Data extracted from a collection:
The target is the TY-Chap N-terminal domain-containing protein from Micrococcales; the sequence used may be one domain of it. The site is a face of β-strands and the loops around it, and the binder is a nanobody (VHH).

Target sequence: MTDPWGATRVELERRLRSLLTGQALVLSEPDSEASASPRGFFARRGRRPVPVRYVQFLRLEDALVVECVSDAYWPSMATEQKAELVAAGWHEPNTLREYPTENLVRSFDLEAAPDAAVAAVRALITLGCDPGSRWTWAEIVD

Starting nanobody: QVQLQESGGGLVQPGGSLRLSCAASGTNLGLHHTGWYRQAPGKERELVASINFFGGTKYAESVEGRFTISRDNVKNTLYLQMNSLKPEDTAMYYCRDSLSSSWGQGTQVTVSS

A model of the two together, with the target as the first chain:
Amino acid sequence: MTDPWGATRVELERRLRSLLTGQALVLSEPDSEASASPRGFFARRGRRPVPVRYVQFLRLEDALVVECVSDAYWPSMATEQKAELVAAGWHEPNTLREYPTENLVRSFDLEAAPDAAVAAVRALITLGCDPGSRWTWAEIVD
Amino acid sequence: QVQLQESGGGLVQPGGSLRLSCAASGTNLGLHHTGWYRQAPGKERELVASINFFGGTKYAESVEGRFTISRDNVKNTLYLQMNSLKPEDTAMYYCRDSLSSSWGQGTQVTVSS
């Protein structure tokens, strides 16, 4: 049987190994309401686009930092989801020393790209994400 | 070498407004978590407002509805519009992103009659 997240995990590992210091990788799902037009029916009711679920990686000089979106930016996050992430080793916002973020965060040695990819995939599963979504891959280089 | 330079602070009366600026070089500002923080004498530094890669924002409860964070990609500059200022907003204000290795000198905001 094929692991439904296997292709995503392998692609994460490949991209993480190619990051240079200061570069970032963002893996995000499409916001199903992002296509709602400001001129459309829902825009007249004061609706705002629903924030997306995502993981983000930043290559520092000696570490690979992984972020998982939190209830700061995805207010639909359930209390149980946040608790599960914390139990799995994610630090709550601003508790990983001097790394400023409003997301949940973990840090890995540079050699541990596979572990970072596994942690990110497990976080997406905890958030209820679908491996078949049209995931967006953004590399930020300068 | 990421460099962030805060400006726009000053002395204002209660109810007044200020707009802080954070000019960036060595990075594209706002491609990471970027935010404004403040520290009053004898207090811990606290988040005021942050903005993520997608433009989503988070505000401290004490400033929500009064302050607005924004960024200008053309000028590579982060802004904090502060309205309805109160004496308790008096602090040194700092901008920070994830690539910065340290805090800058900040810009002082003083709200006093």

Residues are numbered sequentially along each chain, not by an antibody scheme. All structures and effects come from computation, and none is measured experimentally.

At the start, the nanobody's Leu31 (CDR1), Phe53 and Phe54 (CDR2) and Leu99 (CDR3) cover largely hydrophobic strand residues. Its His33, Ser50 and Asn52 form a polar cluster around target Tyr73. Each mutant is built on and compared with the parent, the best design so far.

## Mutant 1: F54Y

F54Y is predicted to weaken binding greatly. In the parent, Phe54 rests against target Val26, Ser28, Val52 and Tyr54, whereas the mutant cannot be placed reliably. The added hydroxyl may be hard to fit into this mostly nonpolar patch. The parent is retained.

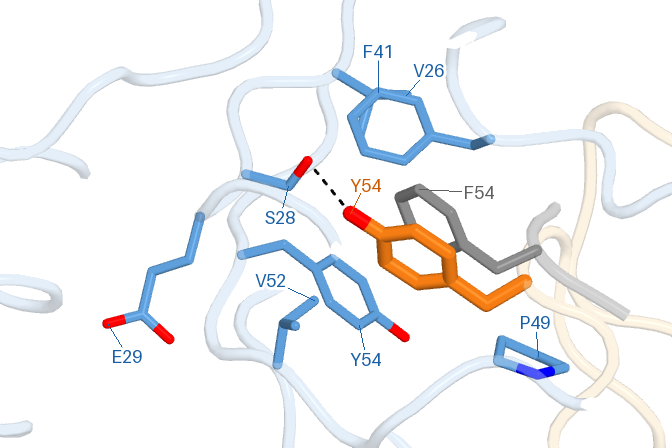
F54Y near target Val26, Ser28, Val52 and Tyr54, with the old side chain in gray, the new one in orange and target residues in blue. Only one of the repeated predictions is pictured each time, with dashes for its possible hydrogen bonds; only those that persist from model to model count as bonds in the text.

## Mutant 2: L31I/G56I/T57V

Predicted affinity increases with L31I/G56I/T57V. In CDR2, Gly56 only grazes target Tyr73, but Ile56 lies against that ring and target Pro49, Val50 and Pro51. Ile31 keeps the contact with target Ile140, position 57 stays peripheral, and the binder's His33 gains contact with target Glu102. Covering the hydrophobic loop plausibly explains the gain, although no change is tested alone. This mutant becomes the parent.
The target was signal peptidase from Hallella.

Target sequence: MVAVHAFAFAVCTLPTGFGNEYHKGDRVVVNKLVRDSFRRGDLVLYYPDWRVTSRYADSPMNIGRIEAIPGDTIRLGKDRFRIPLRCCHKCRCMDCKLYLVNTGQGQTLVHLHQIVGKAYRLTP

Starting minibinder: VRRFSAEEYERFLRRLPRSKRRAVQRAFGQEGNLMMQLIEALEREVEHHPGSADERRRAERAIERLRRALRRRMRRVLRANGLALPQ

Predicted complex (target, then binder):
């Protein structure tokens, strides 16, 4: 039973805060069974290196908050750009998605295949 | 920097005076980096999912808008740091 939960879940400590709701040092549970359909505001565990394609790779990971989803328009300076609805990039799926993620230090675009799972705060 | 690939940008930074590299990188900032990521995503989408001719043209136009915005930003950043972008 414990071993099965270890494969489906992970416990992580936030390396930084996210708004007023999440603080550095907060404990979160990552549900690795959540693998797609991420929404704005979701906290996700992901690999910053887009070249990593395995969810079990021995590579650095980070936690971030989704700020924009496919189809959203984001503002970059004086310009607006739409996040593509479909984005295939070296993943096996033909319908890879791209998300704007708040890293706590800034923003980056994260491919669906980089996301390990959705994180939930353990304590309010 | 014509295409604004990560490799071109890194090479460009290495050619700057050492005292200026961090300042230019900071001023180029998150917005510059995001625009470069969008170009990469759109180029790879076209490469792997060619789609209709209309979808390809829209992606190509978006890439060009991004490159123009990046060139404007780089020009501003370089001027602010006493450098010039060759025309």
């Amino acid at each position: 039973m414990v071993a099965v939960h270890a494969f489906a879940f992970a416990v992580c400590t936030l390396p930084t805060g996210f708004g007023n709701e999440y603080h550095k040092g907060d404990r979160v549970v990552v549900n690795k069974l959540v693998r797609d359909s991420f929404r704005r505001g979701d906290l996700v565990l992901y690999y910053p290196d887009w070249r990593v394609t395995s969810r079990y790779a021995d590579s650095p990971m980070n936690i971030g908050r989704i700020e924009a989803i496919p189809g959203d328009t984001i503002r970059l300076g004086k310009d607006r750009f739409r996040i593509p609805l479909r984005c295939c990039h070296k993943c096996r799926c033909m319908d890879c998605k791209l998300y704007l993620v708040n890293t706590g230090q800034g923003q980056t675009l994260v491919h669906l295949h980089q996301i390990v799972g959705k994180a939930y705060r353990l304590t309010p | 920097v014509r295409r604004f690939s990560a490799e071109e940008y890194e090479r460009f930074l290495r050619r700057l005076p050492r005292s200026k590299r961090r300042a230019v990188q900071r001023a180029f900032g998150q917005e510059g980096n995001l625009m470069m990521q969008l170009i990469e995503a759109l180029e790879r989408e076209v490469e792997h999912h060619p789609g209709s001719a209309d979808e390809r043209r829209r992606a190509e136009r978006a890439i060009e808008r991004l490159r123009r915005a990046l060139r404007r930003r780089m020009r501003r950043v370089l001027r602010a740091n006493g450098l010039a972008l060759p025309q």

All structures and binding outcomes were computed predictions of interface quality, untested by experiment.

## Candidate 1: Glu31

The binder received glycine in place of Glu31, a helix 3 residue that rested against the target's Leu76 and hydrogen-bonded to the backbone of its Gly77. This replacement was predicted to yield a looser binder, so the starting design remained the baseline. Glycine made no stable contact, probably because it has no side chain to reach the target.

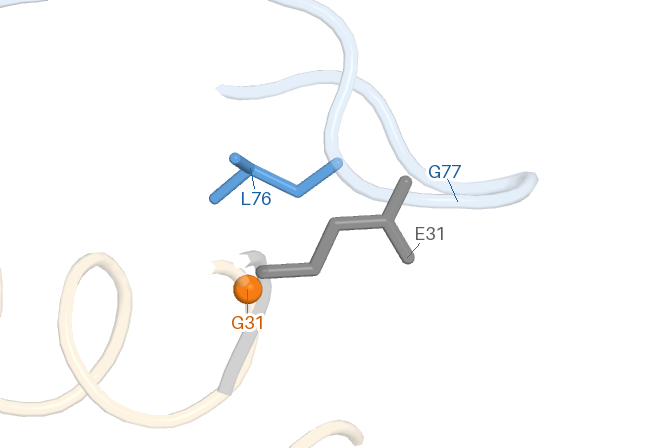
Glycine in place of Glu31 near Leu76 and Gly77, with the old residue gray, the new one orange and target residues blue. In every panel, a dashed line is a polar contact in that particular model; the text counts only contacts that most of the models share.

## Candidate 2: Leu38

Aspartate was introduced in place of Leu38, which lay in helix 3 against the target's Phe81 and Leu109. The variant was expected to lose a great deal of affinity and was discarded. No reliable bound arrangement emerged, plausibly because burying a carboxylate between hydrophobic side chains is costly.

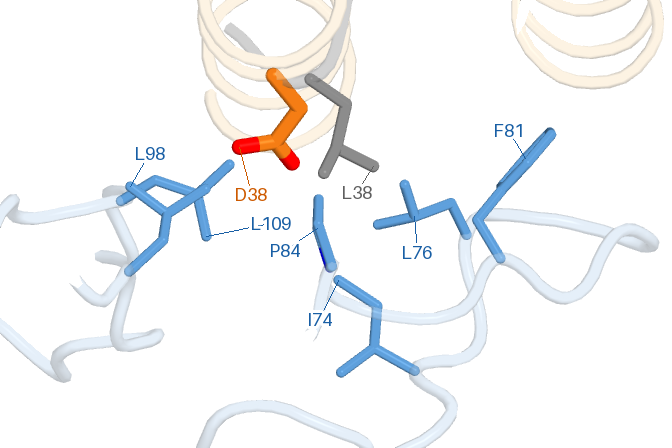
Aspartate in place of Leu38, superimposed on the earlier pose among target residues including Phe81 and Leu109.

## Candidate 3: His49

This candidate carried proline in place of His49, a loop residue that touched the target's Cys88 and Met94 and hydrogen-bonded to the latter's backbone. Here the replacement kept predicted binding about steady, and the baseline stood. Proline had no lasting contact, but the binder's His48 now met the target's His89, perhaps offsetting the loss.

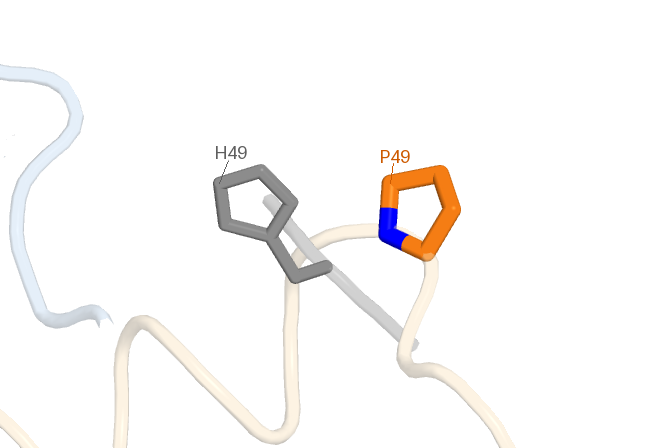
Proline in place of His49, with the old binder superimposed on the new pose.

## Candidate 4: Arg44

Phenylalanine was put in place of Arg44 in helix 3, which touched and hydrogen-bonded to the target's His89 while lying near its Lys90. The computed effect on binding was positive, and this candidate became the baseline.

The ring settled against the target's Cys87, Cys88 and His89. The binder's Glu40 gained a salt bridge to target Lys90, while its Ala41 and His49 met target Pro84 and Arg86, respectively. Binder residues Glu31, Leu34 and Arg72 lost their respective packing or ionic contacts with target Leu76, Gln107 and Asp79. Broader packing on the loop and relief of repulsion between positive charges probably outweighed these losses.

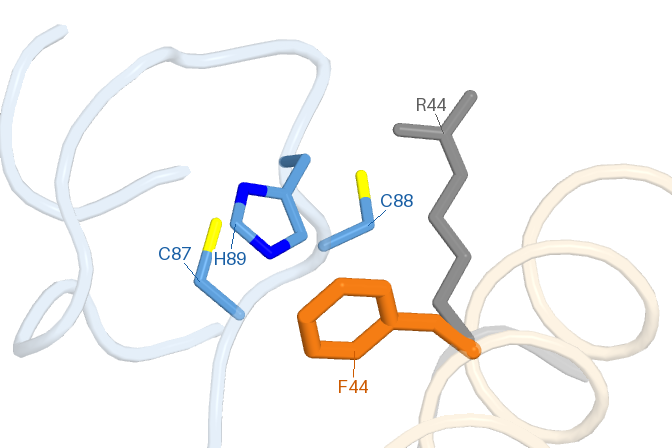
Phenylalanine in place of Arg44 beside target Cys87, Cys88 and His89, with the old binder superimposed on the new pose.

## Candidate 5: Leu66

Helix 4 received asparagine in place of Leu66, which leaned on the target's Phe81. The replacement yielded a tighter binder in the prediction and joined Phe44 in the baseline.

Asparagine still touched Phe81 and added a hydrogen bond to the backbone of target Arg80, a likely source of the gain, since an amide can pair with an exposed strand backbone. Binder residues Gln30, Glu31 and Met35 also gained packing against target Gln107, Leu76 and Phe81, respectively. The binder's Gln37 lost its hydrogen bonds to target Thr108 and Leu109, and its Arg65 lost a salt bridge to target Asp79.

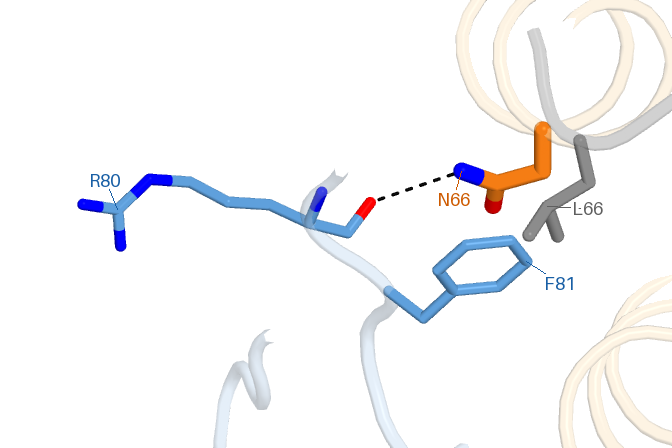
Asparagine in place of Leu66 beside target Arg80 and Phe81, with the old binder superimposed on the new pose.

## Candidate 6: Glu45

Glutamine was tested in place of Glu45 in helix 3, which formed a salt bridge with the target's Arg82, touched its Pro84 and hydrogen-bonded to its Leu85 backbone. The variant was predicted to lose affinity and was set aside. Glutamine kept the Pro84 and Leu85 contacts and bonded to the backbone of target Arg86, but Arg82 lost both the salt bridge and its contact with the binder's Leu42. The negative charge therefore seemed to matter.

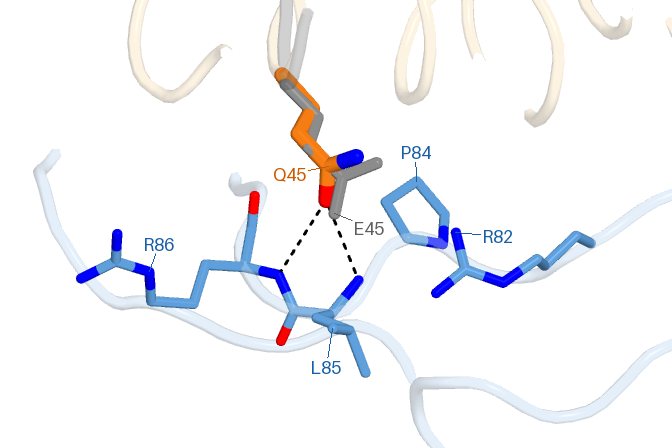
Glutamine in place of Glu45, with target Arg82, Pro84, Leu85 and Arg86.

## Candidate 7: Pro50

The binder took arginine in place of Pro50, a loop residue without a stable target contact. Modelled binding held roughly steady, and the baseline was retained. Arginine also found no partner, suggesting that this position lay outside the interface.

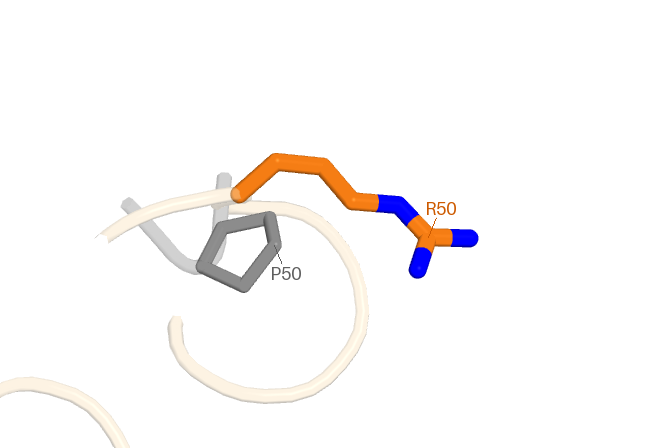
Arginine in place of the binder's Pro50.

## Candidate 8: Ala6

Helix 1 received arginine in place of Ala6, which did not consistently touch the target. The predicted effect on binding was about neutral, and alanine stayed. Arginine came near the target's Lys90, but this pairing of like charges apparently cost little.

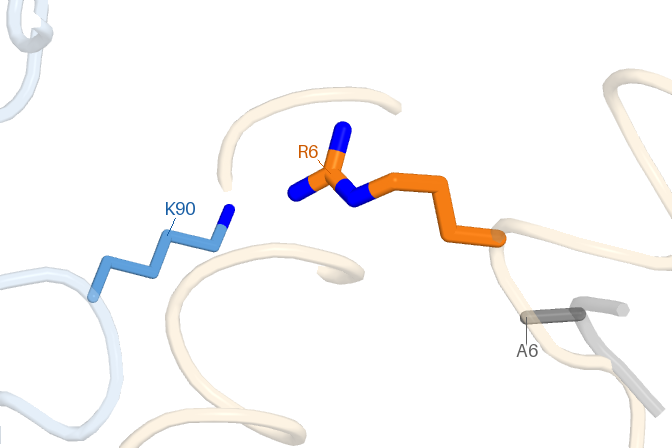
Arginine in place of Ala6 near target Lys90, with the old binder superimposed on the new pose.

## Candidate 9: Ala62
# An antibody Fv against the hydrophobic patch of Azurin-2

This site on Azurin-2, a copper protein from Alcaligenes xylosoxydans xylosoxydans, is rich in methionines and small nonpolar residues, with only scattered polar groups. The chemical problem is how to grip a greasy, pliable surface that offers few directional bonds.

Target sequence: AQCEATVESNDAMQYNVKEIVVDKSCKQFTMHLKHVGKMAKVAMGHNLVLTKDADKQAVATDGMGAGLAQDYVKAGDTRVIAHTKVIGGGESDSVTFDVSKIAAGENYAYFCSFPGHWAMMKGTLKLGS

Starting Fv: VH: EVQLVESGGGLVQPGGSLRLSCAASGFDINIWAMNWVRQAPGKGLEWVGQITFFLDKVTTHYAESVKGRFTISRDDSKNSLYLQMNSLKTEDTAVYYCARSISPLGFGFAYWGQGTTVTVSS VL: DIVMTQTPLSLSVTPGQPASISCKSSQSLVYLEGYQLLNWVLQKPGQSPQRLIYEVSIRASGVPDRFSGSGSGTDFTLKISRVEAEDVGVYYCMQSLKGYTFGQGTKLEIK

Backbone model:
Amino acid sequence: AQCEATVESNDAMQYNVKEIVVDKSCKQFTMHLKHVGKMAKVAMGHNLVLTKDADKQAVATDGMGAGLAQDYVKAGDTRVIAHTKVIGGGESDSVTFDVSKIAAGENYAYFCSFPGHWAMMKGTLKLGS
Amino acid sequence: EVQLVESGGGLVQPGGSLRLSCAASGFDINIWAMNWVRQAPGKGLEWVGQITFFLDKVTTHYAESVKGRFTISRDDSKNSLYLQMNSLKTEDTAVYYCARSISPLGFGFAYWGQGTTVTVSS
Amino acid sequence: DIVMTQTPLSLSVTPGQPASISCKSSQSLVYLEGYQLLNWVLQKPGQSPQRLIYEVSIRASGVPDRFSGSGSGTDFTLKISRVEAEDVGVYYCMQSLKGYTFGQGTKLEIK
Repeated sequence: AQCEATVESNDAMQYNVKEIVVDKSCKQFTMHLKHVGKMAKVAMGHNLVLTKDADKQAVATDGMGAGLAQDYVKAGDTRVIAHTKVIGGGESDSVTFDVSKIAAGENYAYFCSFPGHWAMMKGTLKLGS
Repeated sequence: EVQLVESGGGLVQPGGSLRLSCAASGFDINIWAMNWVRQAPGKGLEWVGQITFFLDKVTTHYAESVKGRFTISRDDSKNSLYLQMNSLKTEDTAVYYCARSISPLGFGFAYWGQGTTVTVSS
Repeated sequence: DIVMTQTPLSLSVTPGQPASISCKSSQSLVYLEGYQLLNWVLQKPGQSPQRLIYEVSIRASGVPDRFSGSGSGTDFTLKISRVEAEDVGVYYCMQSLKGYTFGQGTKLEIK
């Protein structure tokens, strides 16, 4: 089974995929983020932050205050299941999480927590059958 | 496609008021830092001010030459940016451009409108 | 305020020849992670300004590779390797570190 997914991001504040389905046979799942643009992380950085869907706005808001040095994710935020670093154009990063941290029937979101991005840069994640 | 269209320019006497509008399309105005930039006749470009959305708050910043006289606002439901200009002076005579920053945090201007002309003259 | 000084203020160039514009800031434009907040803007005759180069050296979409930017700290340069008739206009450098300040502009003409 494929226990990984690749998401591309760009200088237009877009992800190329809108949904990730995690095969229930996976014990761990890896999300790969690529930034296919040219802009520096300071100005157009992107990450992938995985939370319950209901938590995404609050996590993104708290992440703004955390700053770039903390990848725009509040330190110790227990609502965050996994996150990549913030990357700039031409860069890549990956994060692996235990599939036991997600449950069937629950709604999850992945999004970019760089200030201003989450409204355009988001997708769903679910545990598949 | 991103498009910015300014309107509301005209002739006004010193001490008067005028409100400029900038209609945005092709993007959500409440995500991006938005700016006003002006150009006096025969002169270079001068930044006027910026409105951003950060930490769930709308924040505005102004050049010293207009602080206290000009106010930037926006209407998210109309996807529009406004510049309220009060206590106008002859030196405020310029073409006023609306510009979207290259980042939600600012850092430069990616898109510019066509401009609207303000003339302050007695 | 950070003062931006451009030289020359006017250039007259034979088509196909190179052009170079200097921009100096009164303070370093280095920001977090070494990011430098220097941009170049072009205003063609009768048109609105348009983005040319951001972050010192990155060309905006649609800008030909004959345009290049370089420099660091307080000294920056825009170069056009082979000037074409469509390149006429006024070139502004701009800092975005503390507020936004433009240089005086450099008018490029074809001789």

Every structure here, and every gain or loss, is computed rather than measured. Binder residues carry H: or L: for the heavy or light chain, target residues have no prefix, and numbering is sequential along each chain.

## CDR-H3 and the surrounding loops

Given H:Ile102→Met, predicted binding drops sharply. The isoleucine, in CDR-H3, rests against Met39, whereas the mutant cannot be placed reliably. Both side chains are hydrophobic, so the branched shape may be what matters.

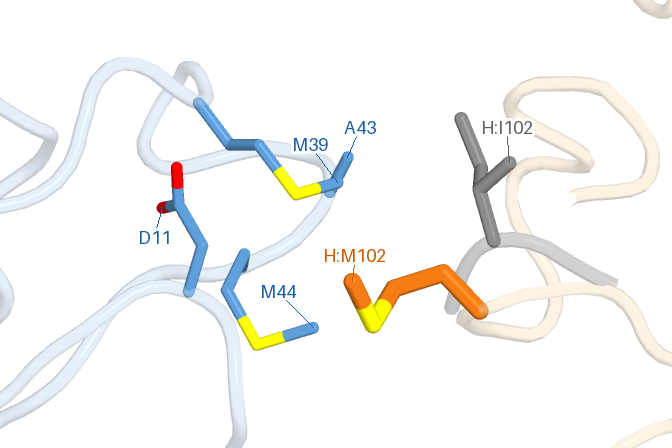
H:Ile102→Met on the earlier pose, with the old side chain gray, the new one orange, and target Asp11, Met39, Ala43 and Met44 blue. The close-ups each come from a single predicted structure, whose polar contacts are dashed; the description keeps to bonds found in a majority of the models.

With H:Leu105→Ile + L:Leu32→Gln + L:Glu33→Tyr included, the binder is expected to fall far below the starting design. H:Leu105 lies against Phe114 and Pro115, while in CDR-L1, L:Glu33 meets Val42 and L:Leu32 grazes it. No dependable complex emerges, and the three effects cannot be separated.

_What the exercise asks_
Using the records above, copy word for word the line with "At the start, the", the line with "## Mutant 1: F54Y", and every line between them.

_Answer below_
At the start, the nanobody's Leu31 (CDR1), Phe53 and Phe54 (CDR2) and Leu99 (CDR3) cover largely hydrophobic strand residues. Its His33, Ser50 and Asn52 form a polar cluster around target Tyr73. Each mutant is built on and compared with the parent, the best design so far.

## Mutant 1: F54Y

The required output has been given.